TASK BRIEF: Keep only the lines of the data below that contain "nuclease", and copy them.

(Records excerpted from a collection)
[Start of section]

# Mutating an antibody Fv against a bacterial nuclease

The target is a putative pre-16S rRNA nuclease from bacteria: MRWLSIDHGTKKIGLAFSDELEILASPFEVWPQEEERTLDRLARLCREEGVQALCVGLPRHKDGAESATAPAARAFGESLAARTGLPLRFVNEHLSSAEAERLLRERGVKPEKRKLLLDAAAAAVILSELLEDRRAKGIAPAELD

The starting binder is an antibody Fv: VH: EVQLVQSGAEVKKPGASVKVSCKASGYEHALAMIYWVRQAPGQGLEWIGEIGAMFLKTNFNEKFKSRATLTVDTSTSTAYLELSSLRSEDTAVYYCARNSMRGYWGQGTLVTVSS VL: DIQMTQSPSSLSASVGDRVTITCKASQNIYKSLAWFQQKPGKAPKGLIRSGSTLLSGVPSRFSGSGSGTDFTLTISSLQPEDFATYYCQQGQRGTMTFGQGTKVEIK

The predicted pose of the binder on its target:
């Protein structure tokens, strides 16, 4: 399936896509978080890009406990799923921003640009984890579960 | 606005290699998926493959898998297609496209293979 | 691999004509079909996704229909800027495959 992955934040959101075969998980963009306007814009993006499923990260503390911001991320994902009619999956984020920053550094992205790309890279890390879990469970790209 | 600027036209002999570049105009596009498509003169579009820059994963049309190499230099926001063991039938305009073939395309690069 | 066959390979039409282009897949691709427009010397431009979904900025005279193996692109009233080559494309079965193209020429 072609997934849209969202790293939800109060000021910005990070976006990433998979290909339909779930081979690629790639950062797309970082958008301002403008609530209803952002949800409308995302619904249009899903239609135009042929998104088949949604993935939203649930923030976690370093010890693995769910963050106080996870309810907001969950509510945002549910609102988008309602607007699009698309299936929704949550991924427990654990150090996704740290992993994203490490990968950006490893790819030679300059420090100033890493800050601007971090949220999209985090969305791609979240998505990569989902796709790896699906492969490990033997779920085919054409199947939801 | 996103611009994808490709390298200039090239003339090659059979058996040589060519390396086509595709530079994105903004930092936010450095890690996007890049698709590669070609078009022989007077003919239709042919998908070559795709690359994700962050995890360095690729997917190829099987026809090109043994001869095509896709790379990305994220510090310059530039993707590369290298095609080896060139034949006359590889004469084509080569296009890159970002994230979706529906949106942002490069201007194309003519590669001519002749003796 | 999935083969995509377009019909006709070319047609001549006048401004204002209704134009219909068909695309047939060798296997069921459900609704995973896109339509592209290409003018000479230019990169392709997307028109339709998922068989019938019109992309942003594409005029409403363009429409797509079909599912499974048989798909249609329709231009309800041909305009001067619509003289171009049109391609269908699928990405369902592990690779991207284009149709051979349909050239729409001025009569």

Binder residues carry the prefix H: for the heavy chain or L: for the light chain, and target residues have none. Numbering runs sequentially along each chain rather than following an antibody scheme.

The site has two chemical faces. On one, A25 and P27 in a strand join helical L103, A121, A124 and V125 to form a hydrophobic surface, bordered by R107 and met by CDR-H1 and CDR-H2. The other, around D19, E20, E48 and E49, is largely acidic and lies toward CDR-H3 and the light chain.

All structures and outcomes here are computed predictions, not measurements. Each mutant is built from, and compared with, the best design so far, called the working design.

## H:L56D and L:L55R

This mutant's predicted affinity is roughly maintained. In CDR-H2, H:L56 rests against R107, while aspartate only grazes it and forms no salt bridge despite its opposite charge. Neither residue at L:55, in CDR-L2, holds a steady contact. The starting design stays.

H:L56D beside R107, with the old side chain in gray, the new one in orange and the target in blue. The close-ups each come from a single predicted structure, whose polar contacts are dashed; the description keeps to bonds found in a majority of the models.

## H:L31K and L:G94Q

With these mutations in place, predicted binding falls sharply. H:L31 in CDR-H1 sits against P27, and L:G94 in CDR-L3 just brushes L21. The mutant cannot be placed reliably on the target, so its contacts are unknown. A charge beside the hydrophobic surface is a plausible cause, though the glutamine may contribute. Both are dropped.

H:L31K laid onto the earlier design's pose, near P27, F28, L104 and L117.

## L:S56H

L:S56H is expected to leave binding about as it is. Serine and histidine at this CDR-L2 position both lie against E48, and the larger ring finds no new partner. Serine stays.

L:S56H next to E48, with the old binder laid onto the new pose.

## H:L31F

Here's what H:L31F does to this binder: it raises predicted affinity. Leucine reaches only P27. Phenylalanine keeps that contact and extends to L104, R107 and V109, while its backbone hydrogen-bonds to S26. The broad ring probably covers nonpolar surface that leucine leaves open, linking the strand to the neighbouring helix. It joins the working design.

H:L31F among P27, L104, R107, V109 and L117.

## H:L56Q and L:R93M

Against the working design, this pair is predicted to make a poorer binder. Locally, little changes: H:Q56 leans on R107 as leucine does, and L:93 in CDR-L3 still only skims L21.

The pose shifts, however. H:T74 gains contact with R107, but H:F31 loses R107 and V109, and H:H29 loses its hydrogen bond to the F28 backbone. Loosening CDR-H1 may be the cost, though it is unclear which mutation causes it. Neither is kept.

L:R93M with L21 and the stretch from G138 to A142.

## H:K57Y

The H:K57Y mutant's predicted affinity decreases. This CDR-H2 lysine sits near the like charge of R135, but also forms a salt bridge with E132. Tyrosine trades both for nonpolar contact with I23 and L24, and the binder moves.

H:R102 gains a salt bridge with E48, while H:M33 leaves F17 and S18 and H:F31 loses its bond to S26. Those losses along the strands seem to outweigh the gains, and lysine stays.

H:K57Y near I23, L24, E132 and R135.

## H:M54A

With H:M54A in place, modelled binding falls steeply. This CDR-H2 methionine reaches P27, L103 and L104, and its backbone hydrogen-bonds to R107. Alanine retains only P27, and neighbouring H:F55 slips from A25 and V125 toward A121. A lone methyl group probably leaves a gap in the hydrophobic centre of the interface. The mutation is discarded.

[End of section]

OUTPUT FOR THIS TASK:
# Mutating an antibody Fv against a bacterial nuclease
The target is a putative pre-16S rRNA nuclease from bacteria: MRWLSIDHGTKKIGLAFSDELEILASPFEVWPQEEERTLDRLARLCREEGVQALCVGLPRHKDGAESATAPAARAFGESLAARTGLPLRFVNEHLSSAEAERLLRERGVKPEKRKLLLDAAAAAVILSELLEDRRAKGIAPAELD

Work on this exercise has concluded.